The Asymmetric Bipolar Fe II Jet and H2 Outflow of TMC1A Resolved with JWST's NIRSpec IFU

TL;DR

This study uses JWST's NIRSpec IFU to resolve the detailed structure of the bipolar Fe II jet and H2 outflow in the Class I protostar TMC1A, revealing new spatial features, asymmetries, and a possible molecular jet.

Contribution

First detection of a red-shifted atomic Fe II jet and a collimated high-velocity H2 outflow in TMC1A using JWST, providing new insights into protostellar outflow asymmetries.

Findings

Red-shifted Fe II and H2 emissions are weaker than blue-shifted counterparts.

Detection of a high-velocity (100 km/s) blue-shifted H2 outflow suggesting a molecular jet.

H2 wide-angle outflow exhibits a 'ring'-like structure and brightness asymmetry.

Abstract

(abridged) Protostellar outflows exhibit large variations in their structure depending on the observed gas emission.
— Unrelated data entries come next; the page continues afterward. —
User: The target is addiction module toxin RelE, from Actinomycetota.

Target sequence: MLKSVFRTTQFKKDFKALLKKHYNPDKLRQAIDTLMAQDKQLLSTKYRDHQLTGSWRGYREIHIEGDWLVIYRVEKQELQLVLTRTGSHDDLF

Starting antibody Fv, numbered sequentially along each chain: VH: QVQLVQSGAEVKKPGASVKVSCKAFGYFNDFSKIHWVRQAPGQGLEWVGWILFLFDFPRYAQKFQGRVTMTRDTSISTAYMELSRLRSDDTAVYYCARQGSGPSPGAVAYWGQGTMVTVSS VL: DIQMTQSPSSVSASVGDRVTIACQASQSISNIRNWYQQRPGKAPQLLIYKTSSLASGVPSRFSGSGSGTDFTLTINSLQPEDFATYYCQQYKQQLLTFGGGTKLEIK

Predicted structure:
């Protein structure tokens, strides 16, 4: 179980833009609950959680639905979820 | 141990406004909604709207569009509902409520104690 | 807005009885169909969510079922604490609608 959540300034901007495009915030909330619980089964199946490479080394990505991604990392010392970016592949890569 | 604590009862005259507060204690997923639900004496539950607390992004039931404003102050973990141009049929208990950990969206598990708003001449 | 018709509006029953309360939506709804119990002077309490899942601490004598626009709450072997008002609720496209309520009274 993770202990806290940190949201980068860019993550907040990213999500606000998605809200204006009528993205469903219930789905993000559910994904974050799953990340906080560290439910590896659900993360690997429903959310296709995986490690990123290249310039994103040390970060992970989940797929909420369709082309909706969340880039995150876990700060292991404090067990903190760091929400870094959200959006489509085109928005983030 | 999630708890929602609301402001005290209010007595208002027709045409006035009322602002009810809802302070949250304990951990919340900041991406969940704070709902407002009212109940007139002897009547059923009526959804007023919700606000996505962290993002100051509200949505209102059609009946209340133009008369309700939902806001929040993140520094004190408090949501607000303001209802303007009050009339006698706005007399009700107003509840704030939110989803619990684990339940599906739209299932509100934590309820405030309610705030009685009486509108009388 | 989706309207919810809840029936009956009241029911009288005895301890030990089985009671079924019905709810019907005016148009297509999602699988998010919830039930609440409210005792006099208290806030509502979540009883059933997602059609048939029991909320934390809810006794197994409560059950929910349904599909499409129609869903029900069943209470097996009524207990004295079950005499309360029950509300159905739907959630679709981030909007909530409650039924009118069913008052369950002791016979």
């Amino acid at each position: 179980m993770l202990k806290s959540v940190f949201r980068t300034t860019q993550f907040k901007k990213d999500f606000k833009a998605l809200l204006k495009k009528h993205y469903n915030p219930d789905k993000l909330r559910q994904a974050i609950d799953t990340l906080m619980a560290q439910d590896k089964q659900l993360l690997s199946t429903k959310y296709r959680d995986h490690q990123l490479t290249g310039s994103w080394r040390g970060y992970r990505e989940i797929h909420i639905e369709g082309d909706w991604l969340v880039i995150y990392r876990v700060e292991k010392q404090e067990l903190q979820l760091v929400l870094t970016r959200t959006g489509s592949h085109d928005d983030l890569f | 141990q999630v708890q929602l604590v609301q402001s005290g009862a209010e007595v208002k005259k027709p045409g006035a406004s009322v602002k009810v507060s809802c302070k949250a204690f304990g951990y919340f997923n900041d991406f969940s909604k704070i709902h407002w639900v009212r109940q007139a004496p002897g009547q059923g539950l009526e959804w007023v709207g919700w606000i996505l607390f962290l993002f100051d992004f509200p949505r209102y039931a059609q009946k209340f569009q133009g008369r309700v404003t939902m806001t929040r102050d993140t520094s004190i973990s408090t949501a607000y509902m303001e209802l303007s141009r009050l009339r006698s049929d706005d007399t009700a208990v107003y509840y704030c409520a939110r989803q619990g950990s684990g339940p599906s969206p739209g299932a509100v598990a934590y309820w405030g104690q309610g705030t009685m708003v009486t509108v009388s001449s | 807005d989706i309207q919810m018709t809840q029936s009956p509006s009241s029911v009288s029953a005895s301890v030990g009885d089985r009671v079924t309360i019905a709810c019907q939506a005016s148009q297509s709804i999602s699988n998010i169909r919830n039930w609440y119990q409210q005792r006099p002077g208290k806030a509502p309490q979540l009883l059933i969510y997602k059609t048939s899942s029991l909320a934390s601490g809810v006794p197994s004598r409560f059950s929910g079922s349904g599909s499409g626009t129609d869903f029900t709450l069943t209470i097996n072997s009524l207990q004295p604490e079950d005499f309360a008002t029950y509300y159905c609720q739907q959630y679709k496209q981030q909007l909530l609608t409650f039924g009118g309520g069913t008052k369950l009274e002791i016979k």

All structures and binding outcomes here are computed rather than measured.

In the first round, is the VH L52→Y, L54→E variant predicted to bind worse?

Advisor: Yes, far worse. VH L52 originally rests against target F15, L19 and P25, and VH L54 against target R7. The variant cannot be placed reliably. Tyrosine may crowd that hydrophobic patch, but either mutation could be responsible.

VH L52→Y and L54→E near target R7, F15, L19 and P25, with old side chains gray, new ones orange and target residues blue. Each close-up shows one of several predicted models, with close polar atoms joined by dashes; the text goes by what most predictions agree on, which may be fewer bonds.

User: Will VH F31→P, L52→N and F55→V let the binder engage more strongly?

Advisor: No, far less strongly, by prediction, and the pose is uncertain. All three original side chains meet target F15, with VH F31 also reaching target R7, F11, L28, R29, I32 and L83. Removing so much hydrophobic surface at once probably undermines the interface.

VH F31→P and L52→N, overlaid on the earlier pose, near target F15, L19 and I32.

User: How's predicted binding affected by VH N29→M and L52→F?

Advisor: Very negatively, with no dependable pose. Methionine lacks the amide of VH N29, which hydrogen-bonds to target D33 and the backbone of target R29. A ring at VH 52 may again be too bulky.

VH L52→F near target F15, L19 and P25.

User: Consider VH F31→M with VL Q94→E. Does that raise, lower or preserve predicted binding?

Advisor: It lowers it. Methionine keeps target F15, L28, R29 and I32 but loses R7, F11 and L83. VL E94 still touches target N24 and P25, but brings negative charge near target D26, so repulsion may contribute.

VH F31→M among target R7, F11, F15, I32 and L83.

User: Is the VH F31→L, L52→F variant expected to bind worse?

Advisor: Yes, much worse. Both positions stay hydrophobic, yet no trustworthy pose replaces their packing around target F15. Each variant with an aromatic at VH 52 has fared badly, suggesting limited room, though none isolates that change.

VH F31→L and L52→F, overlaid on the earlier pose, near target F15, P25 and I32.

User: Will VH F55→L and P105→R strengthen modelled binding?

This study analyzes the atomic jet and molecular outflow in the Class I protostar, TMC1A to characterize morphology and identify previously undetected spatial features with JWST's NIRSpec IFU. In addition to identifying a large number of Fe II and H2 lines, we have detected the bipolar Fe jet by revealing, for the first time, the presence of a red-shifted atomic jet. Similarly, the red-shifted component of the H2 slower wide-angle outflow is observed. Both Fe II and H2 red-shifted emission exhibit significantly lower flux densities compared to their blue-shifted counterparts. Additionally, we report the detection of a collimated high-velocity (100 km s-1), blue-shifted H2 outflow, suggesting the presence of a molecular jet in addition to the well-known wider angle low-velocity structure. The Fe II and H2 jets show multiple intensity peaks along the jet axis, which may be associated with ongoing or recent outburst events. In addition to the variation in their intensities, the H2 wide-angle outflow exhibits a "ring"-like structure. The blue-shifted H2 outflow also shows a left-right brightness asymmetry likely due to interactions with the surrounding ambient medium and molecular outflows. Using the Fe II line ratios, the extinction along the atomic jet is estimated to be between Av = 10-30 on the blue-shifted side, with a trend of decreasing extinction with distance from the protostar. A similar Av is found for the red-shifted side, supporting the argument for an intrinsic red-blue outflow lobe asymmetry rather than environmental effects such as extinction. This intrinsic difference revealed by the unprecedented sensitivity of JWST, suggests that younger outflows already exhibit the red-blue side asymmetry more commonly observed towards jets associated with Class II disks.